Comparing costs, Which? calculates that on an estate worth pounds 139,000, the four main banks could each charge over pounds 4,500. Midland was cheapest at pounds 4,629, followed by Lloyds at pounds 5,776, Barclays at pounds 6,072 and NatWest at pounds 6,497. A solicitor would charge about pounds 1,750.

The underlying problem is that the true client cannot control the executors because the true client is dead.

The Solicitors Complaints Bureau, for example, is geared up to deal mainly with clients. It will look into general complaints about poor-quality services, but it cannot investigate specific allegations about executorship.

To remove an executor for mishandling an estate or for negligent investment, a beneficiary will have to go to court.

Which? recommends that people appoint lay executors - friends or relatives - when they write their will. The lay executors can still use solicitors or other professional executors to perform the work, but if they make mistakes or charge too much, they can be sacked.

Allan Cook did not know he had been appointed co-executor with the solicitor when his father died two years ago.

Without consulting Mr Cook, the solicitor borrowed a key from a neighbour, visited the dead man's house and took away all the documents which he thought would be of relevance. When Mr Cook tried to find out which documents the solicitor had taken, he was told that no list had been made.

It was at this stage that Mr Cook discovered the solicitor was planning to charge pounds 5,000 to act as executor. 'My father would have lost his head if he had known,' he said.

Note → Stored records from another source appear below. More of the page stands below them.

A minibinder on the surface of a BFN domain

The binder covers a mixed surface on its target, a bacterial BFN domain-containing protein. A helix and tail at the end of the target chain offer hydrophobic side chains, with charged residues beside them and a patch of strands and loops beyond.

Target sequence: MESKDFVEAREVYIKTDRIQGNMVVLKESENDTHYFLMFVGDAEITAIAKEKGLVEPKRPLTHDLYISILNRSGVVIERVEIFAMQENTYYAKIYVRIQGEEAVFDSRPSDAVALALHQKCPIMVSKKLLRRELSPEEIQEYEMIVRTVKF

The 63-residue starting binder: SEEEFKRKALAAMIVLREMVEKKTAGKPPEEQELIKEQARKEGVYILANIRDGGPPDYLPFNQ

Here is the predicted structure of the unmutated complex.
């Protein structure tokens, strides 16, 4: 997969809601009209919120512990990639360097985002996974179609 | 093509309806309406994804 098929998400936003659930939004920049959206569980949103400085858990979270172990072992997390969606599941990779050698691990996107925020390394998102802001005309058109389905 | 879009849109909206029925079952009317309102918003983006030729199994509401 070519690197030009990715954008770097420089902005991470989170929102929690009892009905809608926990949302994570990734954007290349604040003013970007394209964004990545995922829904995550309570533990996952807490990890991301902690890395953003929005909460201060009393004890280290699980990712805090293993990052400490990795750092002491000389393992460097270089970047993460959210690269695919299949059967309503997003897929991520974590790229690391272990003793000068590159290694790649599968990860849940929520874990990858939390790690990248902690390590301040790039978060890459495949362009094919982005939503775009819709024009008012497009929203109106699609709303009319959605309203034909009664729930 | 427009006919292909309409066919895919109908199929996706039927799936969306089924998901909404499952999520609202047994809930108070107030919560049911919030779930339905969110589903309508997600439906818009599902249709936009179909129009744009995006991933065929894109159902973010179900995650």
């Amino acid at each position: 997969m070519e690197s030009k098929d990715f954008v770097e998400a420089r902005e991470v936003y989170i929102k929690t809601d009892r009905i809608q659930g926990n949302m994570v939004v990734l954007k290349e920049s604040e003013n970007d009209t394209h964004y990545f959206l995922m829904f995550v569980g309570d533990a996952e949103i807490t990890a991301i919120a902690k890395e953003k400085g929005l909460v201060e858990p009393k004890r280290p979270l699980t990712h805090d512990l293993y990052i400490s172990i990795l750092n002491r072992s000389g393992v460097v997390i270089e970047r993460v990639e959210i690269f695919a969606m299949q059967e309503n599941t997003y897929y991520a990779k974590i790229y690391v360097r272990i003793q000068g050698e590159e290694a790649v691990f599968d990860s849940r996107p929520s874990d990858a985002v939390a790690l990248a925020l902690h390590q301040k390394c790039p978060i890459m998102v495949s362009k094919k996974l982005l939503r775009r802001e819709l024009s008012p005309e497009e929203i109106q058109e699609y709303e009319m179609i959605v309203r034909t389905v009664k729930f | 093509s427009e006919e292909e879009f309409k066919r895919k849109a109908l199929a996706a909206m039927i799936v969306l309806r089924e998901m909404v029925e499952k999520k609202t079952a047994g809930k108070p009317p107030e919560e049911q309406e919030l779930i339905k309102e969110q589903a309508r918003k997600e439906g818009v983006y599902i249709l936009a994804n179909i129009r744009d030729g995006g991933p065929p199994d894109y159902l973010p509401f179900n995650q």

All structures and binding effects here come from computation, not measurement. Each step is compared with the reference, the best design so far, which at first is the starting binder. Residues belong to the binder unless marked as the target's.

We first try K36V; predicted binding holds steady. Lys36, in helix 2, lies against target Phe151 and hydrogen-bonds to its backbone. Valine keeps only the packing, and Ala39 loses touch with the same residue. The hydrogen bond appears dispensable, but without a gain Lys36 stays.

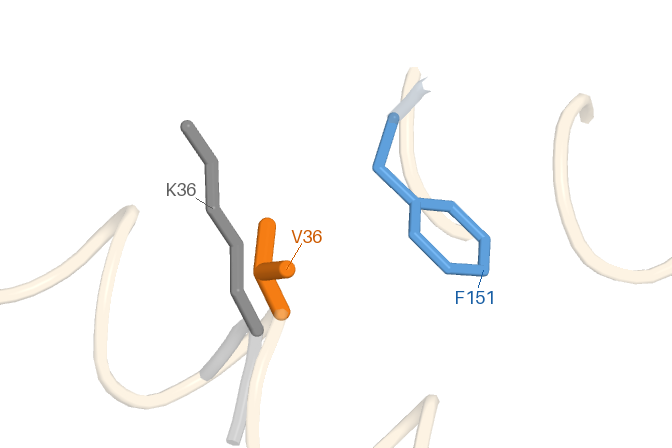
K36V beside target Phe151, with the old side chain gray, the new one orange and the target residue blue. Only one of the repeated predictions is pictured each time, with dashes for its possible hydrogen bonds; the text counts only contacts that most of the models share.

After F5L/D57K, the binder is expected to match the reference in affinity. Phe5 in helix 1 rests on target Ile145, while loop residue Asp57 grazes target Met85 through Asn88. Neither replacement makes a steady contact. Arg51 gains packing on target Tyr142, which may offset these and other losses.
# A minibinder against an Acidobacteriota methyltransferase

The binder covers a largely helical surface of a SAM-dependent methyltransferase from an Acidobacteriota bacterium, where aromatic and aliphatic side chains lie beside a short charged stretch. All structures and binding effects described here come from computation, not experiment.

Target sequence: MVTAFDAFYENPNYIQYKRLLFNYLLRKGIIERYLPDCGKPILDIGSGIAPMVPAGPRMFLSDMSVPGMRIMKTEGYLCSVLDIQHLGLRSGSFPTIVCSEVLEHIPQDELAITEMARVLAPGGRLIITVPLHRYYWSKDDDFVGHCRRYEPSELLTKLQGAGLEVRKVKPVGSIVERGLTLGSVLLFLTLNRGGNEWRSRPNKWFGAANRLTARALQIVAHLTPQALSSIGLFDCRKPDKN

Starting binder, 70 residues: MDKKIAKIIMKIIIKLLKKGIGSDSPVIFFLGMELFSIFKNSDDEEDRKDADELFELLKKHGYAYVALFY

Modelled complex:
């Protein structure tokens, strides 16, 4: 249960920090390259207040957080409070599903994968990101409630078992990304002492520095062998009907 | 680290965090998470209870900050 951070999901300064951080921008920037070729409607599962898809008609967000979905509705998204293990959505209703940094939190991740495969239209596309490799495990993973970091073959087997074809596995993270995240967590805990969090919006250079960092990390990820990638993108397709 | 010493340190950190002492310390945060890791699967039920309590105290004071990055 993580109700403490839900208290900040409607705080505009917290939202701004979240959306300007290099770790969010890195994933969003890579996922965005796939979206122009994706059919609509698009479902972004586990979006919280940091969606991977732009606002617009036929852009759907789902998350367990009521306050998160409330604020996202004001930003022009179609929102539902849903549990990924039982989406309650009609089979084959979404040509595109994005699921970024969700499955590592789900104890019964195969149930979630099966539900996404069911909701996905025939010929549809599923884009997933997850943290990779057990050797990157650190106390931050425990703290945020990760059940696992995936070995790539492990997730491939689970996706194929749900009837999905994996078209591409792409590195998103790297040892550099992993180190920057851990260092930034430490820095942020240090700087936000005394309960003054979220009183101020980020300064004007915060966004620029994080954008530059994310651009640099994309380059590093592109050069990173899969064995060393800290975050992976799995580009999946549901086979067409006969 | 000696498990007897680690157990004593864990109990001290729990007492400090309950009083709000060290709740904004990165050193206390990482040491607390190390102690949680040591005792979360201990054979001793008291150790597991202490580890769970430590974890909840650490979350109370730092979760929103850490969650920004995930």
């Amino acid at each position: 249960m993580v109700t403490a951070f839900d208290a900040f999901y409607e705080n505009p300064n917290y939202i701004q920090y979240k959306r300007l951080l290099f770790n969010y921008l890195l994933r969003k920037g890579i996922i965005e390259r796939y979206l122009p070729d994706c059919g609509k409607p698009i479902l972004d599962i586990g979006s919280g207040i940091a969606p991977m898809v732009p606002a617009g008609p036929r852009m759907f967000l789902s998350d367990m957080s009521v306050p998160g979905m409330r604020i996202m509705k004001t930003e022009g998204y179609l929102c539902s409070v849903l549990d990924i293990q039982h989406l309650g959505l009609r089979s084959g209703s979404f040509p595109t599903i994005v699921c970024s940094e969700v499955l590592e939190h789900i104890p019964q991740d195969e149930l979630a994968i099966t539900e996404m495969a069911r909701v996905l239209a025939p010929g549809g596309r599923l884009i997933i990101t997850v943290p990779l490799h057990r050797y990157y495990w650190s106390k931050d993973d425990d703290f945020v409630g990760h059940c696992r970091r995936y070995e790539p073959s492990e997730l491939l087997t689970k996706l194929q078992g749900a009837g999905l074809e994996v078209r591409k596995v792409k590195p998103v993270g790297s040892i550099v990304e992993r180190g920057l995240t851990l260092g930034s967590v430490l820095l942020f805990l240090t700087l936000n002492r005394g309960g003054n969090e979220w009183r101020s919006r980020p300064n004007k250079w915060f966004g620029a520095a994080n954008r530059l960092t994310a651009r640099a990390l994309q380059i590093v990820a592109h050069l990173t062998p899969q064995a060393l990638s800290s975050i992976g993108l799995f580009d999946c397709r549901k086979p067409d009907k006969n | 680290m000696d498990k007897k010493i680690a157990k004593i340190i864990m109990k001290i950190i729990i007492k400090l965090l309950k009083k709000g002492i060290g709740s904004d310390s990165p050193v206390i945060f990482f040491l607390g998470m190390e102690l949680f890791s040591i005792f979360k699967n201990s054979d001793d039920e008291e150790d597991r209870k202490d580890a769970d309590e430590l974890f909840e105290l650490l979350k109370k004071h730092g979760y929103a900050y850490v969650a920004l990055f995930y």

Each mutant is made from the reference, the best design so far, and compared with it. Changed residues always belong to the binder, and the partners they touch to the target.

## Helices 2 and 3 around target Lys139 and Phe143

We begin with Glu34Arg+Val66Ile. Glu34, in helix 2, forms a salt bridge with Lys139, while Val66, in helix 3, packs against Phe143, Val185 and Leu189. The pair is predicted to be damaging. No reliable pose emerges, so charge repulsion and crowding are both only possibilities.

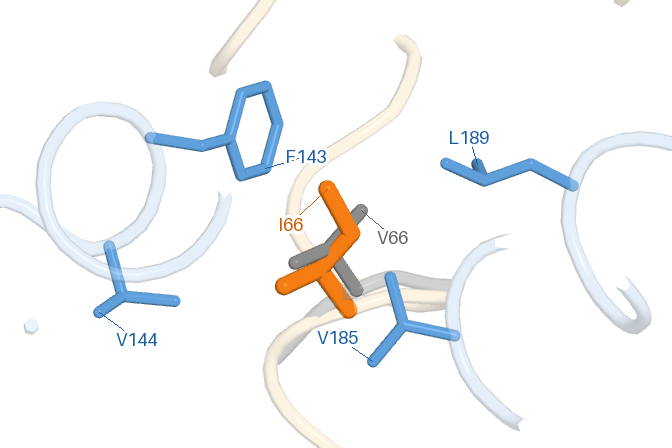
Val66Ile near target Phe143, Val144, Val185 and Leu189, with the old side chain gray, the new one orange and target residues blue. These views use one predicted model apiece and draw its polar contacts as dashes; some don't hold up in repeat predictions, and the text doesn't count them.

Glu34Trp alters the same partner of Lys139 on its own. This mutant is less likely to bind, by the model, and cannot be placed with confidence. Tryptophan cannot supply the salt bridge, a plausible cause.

He persuaded the law firm to stand down, but they would not hand back the documents until he paid the pounds 1,100 initial fee.

That was not all. A non-believer, his father stated in his will that he did not want a funeral and only such ceremony as the trustees deemed appropriate. Mr Cook planned a non- religious occasion with 'some piano music and a reading of something funny which he would have liked'. The solicitors said there could be 'no music and no speech because these things constituted ceremony'.

Mr Cook is now pursuing matters with the Legal Services Ombudsman.